@tylnesh I've tried both Flatpak and Snap, and I rejected #Snap because you couldn't really change your snap repository away from Canonical's repository; that's really bad and is strictly against the Unix and Linux way.
I don't remember Snap's containerization being very versatile anyway, but this is a big step up in that regard since I last tried it. If they fix the Canonical-repo-only flaw, I'd like to try it again actually. I have to use Flatseal to edit file access permissions with Flatpak.
@golemwire the thing is I can empathize with you wanting that, but on the other hand I don’t know why the hell i would ever want to change the repo… If I’m using Ubuntu, I’m already trusting them with root access to my system every time I do “apt upgrade”. And I don’t see people switching out their apt sources to third party repos.

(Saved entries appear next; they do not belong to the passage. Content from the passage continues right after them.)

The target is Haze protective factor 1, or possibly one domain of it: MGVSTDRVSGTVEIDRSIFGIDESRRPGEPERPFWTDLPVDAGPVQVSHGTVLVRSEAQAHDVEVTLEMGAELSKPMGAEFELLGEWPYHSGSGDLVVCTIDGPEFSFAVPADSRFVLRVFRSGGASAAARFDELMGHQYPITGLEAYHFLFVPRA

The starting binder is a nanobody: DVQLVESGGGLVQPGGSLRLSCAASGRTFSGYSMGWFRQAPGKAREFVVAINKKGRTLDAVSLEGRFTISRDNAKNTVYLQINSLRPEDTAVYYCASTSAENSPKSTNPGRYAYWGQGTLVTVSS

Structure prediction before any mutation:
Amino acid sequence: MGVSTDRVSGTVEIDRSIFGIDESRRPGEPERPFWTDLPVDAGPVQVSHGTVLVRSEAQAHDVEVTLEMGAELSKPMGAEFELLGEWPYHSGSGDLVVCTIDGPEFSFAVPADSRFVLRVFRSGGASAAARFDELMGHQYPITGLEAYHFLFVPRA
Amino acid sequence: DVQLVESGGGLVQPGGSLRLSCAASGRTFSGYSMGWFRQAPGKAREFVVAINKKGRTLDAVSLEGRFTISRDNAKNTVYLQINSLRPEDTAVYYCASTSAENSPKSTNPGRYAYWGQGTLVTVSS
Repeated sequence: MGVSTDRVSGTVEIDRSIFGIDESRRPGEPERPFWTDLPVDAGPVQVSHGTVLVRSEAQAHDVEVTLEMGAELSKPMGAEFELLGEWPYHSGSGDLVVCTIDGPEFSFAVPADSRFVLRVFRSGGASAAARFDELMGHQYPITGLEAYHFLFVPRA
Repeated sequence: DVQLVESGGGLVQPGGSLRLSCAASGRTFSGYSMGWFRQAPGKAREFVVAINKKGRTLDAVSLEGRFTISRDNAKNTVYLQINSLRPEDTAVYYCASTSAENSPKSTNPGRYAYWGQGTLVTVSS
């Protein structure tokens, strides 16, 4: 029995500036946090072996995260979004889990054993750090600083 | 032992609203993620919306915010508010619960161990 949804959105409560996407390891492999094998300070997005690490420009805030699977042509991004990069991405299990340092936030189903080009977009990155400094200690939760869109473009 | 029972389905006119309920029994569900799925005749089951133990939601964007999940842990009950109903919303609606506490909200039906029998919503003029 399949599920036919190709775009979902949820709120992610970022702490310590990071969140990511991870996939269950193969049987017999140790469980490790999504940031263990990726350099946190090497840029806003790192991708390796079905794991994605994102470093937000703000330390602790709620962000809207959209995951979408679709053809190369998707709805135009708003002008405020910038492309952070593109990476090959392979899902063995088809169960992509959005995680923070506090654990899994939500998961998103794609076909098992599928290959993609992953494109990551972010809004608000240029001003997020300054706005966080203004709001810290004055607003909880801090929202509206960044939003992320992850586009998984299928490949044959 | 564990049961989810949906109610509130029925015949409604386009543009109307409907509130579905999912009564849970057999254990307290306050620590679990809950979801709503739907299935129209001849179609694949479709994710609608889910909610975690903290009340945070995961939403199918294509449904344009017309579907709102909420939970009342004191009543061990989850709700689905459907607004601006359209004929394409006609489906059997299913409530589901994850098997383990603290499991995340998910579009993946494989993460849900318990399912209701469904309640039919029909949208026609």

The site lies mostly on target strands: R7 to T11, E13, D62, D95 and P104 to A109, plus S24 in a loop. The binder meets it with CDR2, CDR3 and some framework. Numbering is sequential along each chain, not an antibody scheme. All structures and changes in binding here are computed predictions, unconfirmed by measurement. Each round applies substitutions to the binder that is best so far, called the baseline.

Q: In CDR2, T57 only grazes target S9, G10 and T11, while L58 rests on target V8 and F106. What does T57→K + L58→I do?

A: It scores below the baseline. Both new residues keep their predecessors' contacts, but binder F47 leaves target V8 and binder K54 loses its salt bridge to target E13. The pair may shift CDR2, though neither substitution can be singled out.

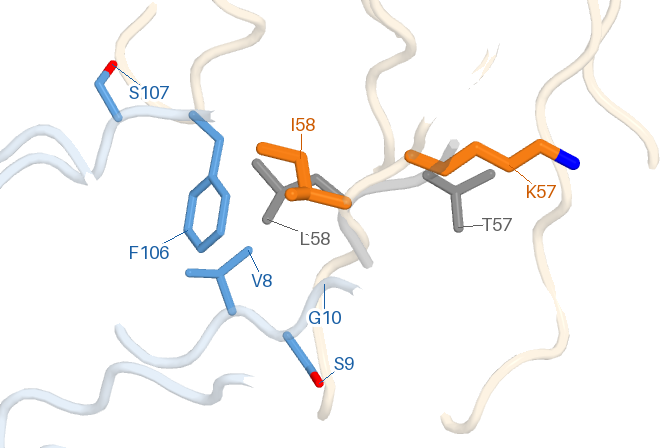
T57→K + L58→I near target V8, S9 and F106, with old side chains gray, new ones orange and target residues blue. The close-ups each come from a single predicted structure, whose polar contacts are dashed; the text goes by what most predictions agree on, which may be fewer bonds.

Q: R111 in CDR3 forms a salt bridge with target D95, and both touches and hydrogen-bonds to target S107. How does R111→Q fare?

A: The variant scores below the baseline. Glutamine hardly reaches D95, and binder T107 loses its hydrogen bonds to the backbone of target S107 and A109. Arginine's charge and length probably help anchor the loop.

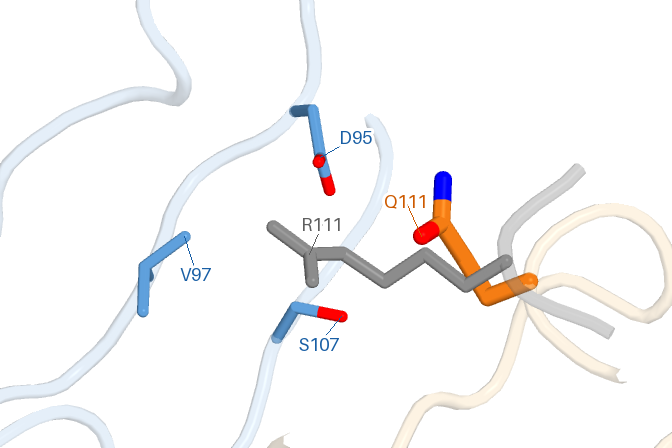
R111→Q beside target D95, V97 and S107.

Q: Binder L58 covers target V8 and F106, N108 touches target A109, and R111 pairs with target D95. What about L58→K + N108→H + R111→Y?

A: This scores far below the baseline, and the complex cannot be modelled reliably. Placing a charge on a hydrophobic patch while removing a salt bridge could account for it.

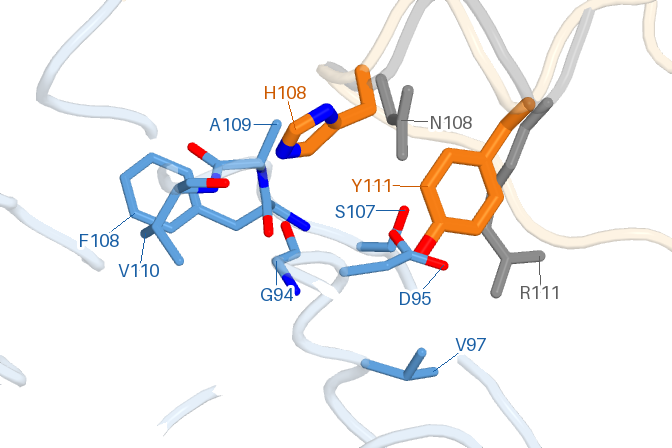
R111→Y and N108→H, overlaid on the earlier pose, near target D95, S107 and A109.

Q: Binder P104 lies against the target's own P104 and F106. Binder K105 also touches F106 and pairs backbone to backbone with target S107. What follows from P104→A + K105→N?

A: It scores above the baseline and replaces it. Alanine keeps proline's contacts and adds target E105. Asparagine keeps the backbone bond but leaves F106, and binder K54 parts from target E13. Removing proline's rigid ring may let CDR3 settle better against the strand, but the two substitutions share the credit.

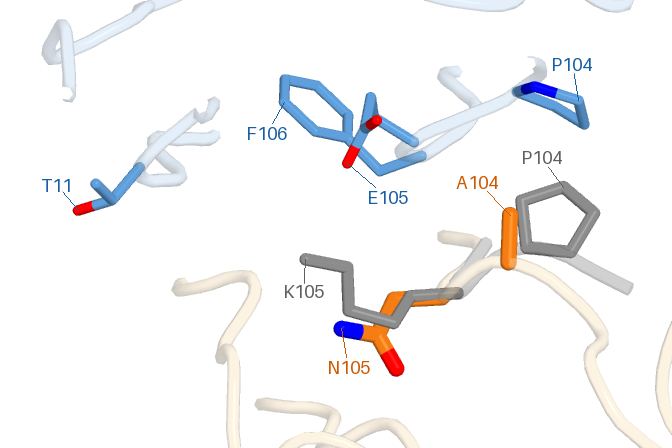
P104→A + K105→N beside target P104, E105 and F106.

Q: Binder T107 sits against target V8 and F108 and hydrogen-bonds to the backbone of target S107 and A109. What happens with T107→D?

@tylnesh That makes sense security-wise. But on principle I believe one should be able to add/remove software repositories. I could see a distro having a Snap repo to itself for distro-specific apps, for example. I've noticed that a lot of software repositories end up with distro-specific software. That's just an example, though, I'm thinking of the principle.
Nonetheless, Snap is a good idea in many ways; I just believe they should have the option for freedom's sake.
@golemwire yeah, I get that. Lucky for us, nobody can prevent somebody from forking the snap client, implementing its server component according to the docs here https://dashboard.snapcraft.io/docs/index.html and pointing the patched client there. Since the client is open source and the servers protocol is public, all that’s missing is somebody with some free time and incentive.
@tylnesh I guess you have a point; that's the power of open-source there!